§ **What you need to do**: Within the entries below, please retype exactly the lines starting with the line that has "S68N lengthened a" and going on through the line that has "S68N with target G53.", but not the pictures.

════════════════

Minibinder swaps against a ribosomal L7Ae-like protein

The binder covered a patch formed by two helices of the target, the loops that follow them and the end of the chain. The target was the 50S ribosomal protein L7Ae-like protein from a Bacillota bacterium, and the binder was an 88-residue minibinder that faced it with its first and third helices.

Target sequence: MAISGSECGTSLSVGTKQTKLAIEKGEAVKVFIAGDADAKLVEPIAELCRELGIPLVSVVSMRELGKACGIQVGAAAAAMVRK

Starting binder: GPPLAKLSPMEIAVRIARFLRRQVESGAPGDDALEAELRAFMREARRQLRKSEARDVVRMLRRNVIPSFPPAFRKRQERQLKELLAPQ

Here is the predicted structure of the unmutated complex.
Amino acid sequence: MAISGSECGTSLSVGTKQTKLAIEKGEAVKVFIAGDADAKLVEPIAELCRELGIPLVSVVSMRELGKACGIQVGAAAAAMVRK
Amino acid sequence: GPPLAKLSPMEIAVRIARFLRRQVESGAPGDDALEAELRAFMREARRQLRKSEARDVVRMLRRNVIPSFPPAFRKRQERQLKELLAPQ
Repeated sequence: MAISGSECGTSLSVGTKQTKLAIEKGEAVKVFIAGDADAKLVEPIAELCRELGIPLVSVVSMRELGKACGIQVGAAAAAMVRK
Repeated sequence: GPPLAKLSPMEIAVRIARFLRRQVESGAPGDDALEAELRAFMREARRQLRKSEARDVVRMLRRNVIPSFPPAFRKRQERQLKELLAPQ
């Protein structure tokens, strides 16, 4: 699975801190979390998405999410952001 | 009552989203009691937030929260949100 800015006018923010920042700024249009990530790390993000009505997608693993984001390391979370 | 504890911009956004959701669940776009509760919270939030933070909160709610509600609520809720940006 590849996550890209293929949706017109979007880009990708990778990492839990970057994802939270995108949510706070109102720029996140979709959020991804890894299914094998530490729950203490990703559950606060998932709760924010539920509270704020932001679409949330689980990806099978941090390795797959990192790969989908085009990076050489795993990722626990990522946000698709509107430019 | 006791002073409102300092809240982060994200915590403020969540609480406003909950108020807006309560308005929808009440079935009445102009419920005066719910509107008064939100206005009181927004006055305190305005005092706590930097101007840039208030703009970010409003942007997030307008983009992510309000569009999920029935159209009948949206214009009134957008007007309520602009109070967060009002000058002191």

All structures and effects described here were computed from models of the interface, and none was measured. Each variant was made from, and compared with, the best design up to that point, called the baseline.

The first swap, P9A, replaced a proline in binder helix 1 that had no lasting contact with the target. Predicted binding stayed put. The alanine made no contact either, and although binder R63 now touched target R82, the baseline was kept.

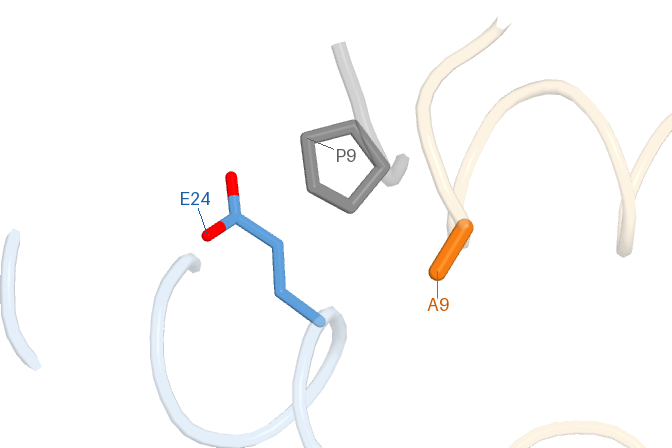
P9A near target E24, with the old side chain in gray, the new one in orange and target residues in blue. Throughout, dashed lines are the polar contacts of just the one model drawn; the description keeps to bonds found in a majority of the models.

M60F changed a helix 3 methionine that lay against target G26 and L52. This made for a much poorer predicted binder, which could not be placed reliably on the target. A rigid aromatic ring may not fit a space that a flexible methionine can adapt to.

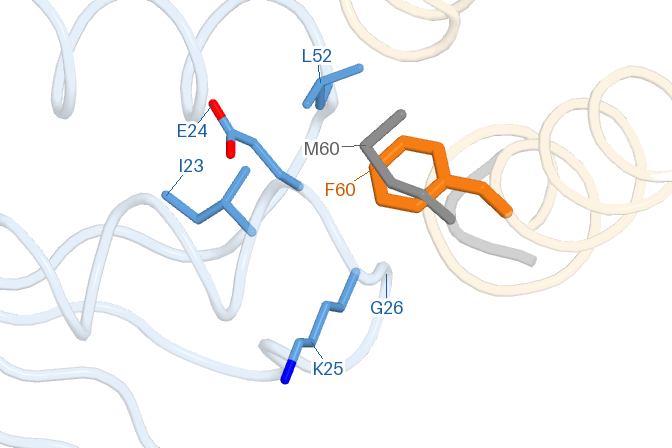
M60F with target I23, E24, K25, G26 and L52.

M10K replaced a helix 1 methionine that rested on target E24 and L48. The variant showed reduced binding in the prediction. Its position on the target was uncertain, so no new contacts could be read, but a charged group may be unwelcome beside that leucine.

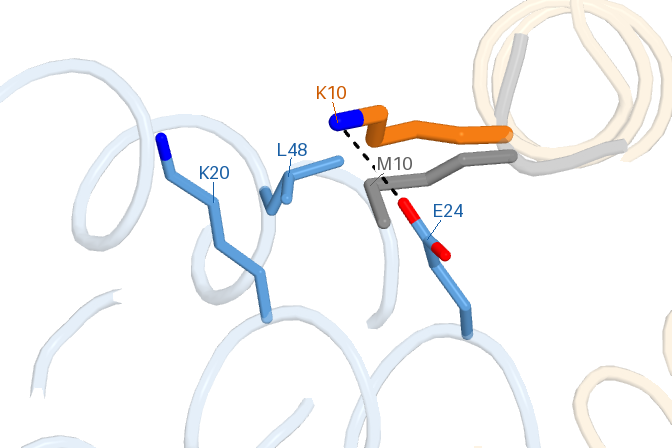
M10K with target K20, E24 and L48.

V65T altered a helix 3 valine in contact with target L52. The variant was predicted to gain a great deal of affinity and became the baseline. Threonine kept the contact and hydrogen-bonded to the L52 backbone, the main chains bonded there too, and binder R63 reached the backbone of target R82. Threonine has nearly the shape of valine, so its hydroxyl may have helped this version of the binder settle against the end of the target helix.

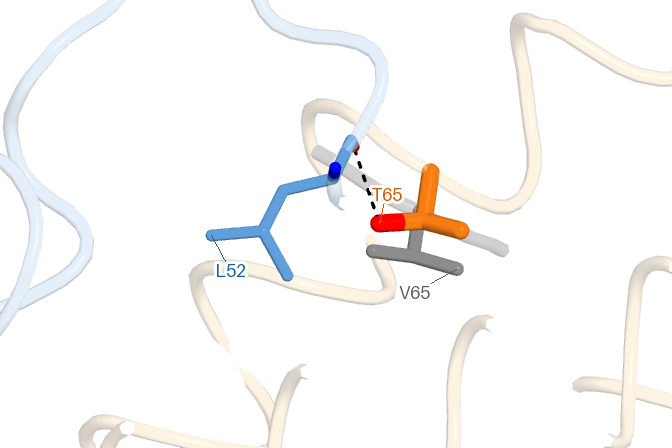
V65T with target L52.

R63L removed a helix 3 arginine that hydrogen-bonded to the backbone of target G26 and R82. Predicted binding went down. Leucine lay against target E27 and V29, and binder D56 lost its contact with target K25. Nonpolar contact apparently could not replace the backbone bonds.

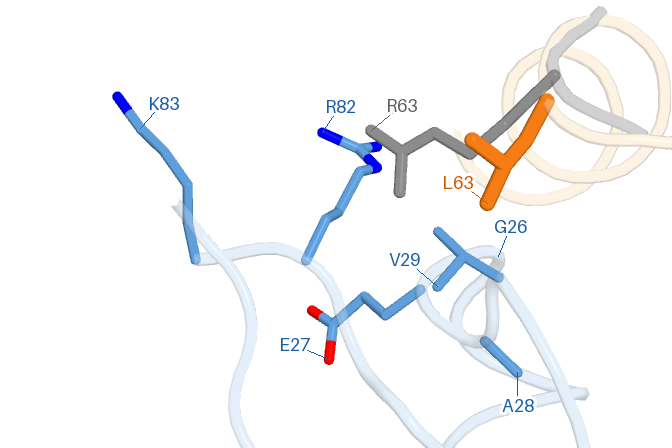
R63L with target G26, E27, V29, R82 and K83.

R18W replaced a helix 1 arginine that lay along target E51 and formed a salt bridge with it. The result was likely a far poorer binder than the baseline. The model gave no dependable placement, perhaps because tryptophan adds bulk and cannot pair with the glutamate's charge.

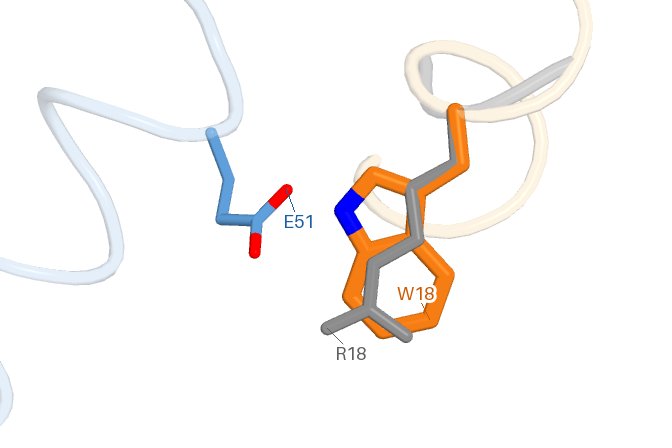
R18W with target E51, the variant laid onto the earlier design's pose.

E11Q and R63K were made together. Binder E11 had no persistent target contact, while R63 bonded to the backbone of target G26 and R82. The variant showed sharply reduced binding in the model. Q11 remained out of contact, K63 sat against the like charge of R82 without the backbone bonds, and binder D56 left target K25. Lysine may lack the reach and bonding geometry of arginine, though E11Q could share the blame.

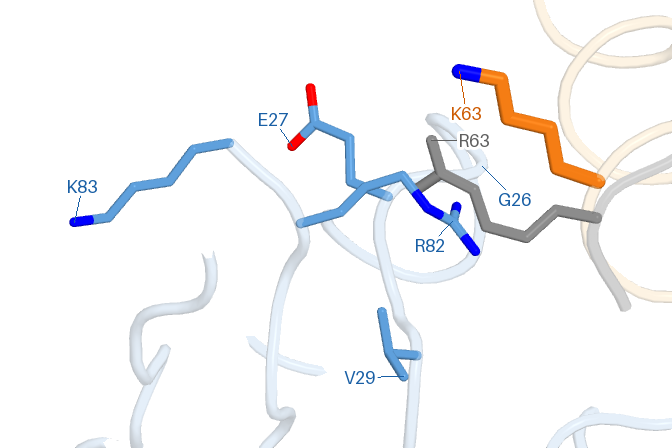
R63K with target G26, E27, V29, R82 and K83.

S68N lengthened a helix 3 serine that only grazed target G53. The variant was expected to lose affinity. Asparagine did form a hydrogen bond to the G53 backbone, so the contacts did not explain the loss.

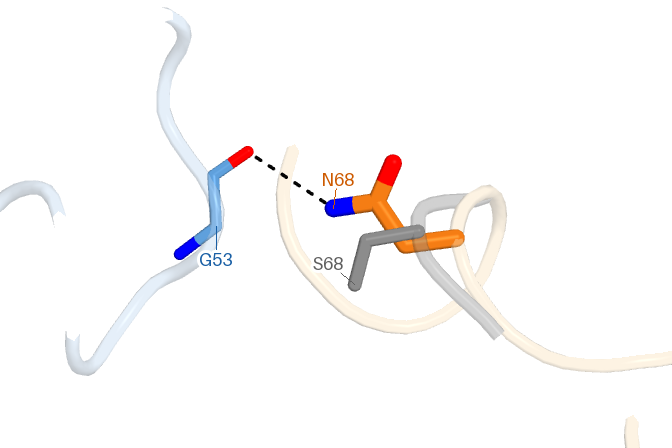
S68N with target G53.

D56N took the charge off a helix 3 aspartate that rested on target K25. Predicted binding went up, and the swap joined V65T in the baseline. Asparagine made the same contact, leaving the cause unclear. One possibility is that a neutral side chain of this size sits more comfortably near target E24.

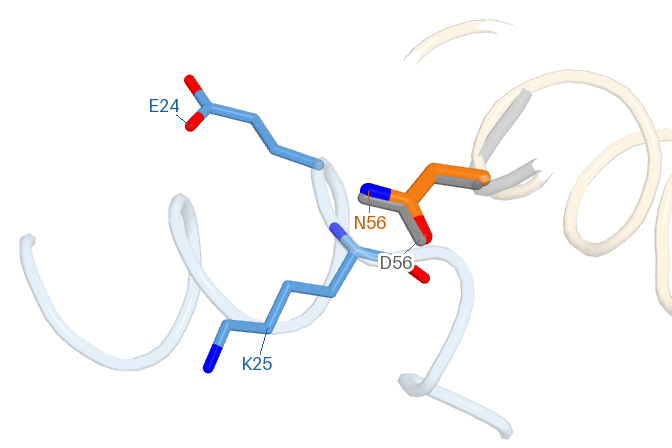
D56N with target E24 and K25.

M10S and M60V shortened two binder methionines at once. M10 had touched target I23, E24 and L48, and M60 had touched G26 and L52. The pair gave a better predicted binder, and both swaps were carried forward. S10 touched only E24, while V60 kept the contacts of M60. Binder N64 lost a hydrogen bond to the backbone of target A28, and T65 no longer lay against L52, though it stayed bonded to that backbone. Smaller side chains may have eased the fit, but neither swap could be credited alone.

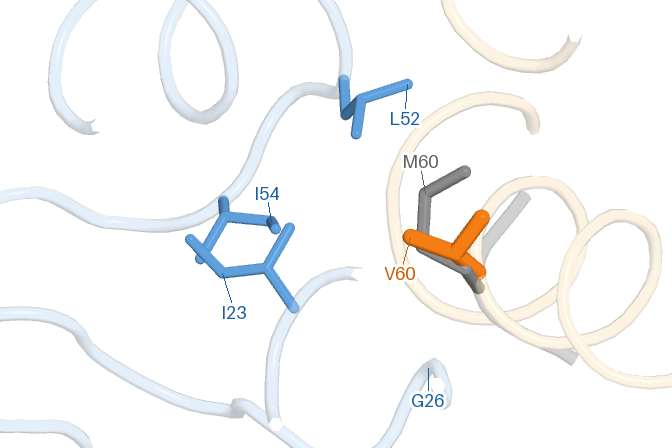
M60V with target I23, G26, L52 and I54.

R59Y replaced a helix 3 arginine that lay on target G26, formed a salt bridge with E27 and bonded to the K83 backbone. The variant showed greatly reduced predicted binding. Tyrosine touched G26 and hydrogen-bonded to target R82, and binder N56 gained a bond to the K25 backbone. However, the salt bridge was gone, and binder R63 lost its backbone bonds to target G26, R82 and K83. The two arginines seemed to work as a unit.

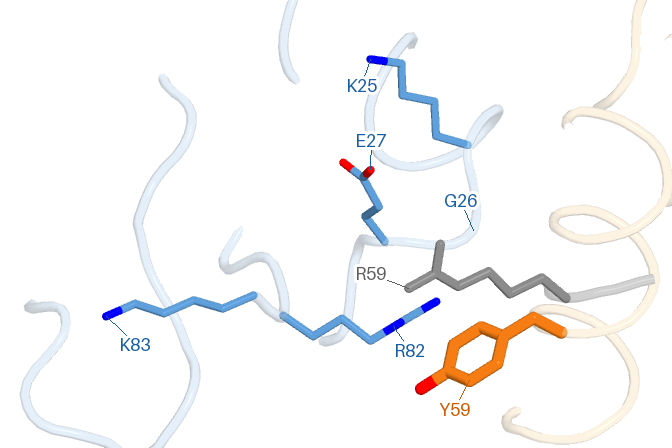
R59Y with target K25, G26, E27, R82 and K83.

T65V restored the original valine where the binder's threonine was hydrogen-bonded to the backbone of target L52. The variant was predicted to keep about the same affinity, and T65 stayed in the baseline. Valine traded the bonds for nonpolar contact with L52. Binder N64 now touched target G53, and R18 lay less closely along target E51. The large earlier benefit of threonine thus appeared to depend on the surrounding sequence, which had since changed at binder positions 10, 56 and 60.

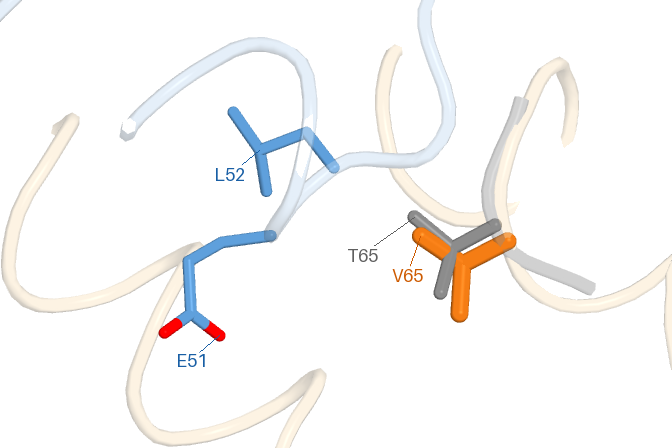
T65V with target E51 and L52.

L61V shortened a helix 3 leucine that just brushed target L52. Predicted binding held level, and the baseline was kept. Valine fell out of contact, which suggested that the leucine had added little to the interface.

════════════════

§ **Response to the task**:
S68N lengthened a helix 3 serine that only grazed target G53. The variant was expected to lose affinity. Asparagine did form a hydrogen bond to the G53 backbone, so the contacts did not explain the loss.

S68N with target G53.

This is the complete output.